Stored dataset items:
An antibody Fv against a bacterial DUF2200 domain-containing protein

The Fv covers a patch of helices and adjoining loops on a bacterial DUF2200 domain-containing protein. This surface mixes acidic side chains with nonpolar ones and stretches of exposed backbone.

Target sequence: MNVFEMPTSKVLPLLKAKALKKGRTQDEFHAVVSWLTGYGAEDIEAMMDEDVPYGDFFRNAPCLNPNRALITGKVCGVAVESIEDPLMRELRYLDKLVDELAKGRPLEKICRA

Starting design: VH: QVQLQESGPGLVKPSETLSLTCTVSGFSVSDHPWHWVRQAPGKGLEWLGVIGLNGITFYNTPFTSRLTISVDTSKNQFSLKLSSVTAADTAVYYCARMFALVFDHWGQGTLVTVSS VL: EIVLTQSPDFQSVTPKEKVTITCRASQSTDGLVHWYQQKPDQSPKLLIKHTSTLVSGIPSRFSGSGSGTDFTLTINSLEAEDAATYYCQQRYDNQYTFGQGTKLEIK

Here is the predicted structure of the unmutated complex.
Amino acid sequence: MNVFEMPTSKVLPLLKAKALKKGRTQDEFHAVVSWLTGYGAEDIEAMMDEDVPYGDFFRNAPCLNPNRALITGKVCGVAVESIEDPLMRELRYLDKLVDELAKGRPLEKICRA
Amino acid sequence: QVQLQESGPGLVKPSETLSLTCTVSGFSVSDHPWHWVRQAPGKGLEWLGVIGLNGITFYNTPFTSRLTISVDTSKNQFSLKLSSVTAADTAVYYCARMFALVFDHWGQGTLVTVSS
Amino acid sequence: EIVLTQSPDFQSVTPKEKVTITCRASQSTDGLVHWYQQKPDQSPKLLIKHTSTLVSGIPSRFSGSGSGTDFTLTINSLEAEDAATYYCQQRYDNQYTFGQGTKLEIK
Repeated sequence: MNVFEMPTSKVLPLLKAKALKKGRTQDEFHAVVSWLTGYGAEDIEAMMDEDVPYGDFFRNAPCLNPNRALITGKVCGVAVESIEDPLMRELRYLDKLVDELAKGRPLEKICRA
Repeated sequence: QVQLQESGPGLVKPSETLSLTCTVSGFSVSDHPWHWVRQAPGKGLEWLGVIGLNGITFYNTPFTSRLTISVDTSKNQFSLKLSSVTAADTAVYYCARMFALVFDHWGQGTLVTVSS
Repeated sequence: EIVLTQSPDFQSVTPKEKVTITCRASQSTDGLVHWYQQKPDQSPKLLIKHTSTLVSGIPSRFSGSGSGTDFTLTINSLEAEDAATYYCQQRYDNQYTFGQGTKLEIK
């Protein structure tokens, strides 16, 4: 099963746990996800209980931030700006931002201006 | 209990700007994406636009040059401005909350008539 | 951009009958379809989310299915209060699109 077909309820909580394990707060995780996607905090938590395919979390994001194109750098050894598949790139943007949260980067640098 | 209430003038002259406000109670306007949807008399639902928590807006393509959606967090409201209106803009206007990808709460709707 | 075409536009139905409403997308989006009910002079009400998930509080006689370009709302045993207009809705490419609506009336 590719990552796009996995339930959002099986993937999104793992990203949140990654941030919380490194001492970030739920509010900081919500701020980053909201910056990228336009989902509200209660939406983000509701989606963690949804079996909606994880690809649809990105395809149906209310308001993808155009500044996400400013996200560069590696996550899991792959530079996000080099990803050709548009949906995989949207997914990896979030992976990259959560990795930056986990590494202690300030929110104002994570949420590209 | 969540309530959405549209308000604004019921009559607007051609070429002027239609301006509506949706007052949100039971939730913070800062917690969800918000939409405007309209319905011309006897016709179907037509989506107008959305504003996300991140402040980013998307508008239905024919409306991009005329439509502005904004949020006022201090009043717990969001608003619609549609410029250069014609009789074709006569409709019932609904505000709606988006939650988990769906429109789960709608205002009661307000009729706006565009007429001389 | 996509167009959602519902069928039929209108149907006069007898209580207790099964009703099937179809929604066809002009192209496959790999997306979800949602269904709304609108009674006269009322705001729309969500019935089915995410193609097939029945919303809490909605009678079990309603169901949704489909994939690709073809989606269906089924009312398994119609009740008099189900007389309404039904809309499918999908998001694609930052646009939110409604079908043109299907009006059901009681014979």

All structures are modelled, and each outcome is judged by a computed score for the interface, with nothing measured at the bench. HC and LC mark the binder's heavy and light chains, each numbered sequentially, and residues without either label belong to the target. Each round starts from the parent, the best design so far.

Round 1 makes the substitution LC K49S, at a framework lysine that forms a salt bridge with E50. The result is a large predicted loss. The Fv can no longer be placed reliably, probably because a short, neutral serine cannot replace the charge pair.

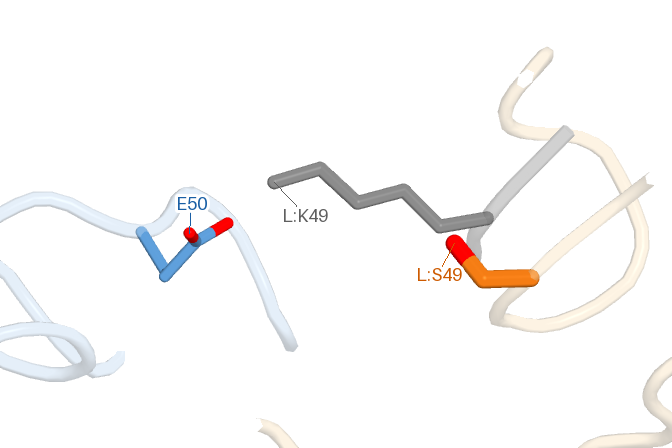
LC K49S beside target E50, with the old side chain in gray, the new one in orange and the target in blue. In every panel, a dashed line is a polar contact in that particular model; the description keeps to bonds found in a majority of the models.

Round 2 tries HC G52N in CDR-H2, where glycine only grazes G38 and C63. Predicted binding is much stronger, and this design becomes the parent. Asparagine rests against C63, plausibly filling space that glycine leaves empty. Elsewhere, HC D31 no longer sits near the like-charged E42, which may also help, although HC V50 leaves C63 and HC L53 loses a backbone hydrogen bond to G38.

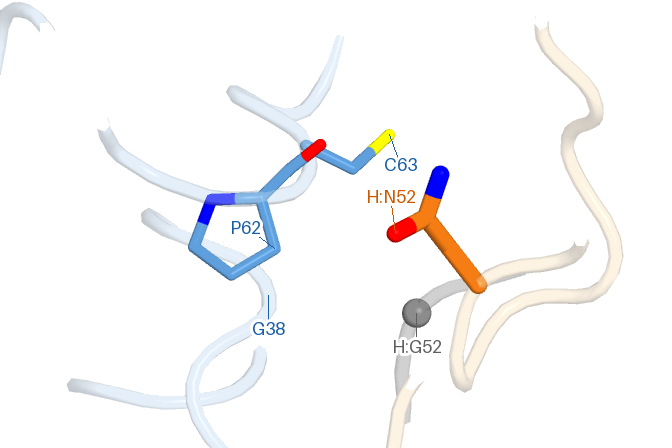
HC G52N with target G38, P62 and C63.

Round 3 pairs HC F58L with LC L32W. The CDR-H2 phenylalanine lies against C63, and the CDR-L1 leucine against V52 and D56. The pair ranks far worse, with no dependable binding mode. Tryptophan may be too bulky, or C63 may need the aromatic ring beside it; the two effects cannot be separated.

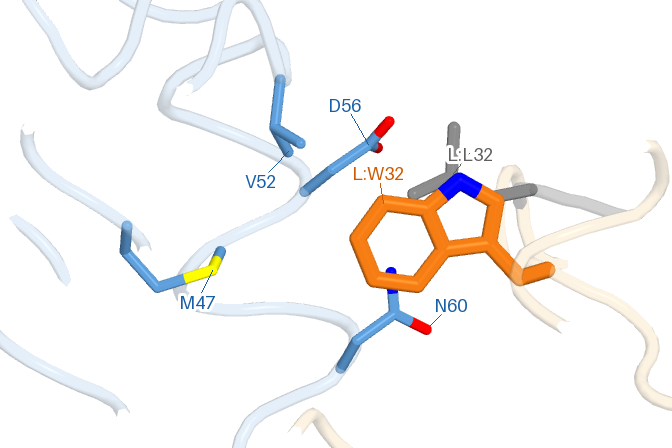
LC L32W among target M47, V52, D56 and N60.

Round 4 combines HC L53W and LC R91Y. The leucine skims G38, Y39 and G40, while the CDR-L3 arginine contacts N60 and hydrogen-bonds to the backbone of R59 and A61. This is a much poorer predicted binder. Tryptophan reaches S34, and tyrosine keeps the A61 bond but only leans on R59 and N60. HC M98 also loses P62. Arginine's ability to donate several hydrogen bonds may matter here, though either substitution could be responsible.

● WHAT THE TASK ASKS:
In the entries above, locate every line with the word "MNVFEMPTSKVLPLLKAKALKKGRTQDEFHAVVSWLTGYGAEDIEAMMDEDVPYGDFFRNAPCLNPNRALITGKVCGVAVESIEDPLMRELRYLDKLVDELAKGRPLEKICRA" and copy it.

● RESPONSE FOR THIS EXERCISE:
Target sequence: MNVFEMPTSKVLPLLKAKALKKGRTQDEFHAVVSWLTGYGAEDIEAMMDEDVPYGDFFRNAPCLNPNRALITGKVCGVAVESIEDPLMRELRYLDKLVDELAKGRPLEKICRA
Amino acid sequence: MNVFEMPTSKVLPLLKAKALKKGRTQDEFHAVVSWLTGYGAEDIEAMMDEDVPYGDFFRNAPCLNPNRALITGKVCGVAVESIEDPLMRELRYLDKLVDELAKGRPLEKICRA
Repeated sequence: MNVFEMPTSKVLPLLKAKALKKGRTQDEFHAVVSWLTGYGAEDIEAMMDEDVPYGDFFRNAPCLNPNRALITGKVCGVAVESIEDPLMRELRYLDKLVDELAKGRPLEKICRA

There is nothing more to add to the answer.